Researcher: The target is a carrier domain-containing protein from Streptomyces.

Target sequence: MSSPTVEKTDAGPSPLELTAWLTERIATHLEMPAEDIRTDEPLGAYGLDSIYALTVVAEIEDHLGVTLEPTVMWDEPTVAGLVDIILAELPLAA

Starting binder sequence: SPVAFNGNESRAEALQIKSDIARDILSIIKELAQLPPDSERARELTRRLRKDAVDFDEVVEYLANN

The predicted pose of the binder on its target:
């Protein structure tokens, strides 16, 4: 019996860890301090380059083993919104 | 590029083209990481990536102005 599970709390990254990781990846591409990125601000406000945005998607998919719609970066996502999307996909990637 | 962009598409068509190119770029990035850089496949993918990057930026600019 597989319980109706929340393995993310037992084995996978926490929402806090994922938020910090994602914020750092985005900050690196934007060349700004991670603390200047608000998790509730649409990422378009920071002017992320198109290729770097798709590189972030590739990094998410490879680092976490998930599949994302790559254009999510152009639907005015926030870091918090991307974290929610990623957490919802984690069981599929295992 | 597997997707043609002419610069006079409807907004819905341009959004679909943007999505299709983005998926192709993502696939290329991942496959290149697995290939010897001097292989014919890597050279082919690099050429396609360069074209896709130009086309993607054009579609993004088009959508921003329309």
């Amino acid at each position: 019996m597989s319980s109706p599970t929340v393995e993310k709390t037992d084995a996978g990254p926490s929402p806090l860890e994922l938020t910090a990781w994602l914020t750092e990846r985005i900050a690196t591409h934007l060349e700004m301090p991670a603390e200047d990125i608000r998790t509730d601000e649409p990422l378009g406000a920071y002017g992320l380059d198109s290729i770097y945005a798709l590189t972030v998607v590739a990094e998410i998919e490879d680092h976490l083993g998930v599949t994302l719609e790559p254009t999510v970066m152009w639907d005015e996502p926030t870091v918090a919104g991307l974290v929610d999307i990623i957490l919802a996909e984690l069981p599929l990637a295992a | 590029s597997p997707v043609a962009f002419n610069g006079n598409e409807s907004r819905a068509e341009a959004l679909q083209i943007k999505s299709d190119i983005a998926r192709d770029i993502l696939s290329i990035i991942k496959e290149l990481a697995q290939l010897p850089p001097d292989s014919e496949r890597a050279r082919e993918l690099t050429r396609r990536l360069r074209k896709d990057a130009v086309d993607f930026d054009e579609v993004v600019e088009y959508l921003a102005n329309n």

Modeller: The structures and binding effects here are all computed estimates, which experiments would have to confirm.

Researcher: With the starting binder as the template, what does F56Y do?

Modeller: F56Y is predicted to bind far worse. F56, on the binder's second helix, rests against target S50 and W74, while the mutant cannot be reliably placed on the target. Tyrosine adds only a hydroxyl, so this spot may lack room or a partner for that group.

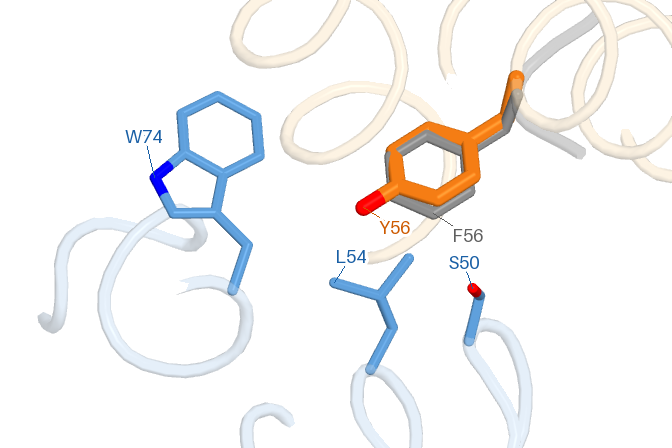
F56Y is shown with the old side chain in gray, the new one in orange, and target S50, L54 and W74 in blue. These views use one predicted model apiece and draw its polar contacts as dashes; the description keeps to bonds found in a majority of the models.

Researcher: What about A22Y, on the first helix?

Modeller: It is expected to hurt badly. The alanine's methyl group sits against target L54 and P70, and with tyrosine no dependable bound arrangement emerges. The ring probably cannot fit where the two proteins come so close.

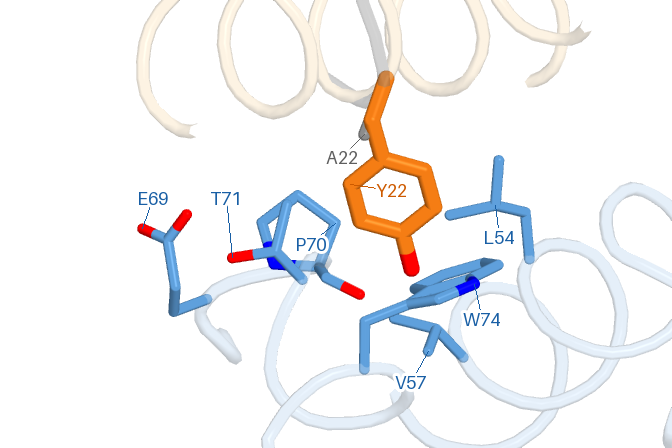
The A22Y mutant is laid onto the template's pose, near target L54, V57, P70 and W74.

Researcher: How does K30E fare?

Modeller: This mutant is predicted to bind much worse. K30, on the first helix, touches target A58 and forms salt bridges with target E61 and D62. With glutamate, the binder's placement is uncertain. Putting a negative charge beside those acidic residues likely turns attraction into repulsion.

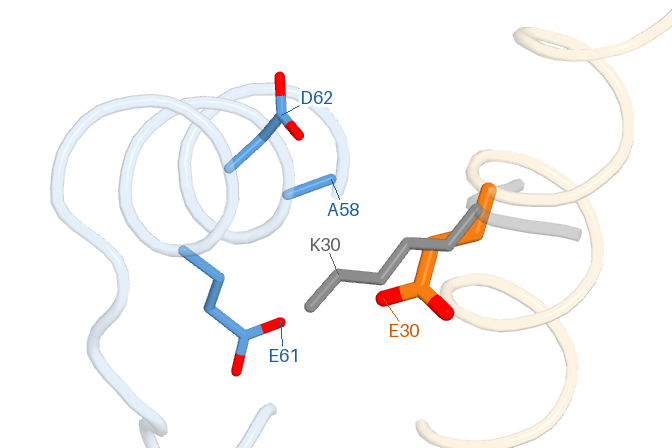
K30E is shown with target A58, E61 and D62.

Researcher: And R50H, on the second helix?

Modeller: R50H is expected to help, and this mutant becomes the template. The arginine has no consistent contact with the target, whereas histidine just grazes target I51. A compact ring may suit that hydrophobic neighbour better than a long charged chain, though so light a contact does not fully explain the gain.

▬▬▬▬▬▬

● TASK BRIEF
In the listing above, find the line with "acid at each" and the line with "Modeller: F56Y is", then print exactly those two lines and every line between them, and nothing more.

● OUTPUT
């Amino acid at each position: 019996m597989s319980s109706p599970t929340v393995e993310k709390t037992d084995a996978g990254p926490s929402p806090l860890e994922l938020t910090a990781w994602l914020t750092e990846r985005i900050a690196t591409h934007l060349e700004m301090p991670a603390e200047d990125i608000r998790t509730d601000e649409p990422l378009g406000a920071y002017g992320l380059d198109s290729i770097y945005a798709l590189t972030v998607v590739a990094e998410i998919e490879d680092h976490l083993g998930v599949t994302l719609e790559p254009t999510v970066m152009w639907d005015e996502p926030t870091v918090a919104g991307l974290v929610d999307i990623i957490l919802a996909e984690l069981p599929l990637a295992a | 590029s597997p997707v043609a962009f002419n610069g006079n598409e409807s907004r819905a068509e341009a959004l679909q083209i943007k999505s299709d190119i983005a998926r192709d770029i993502l696939s290329i990035i991942k496959e290149l990481a697995q290939l010897p850089p001097d292989s014919e496949r890597a050279r082919e993918l690099t050429r396609r990536l360069r074209k896709d990057a130009v086309d993607f930026d054009e579609v993004v600019e088009y959508l921003a102005n329309n």

Modeller: The structures and binding effects here are all computed estimates, which experiments would have to confirm.

Researcher: With the starting binder as the template, what does F56Y do?

Modeller: F56Y is predicted to bind far worse. F56, on the binder's second helix, rests against target S50 and W74, while the mutant cannot be reliably placed on the target. Tyrosine adds only a hydroxyl, so this spot may lack room or a partner for that group.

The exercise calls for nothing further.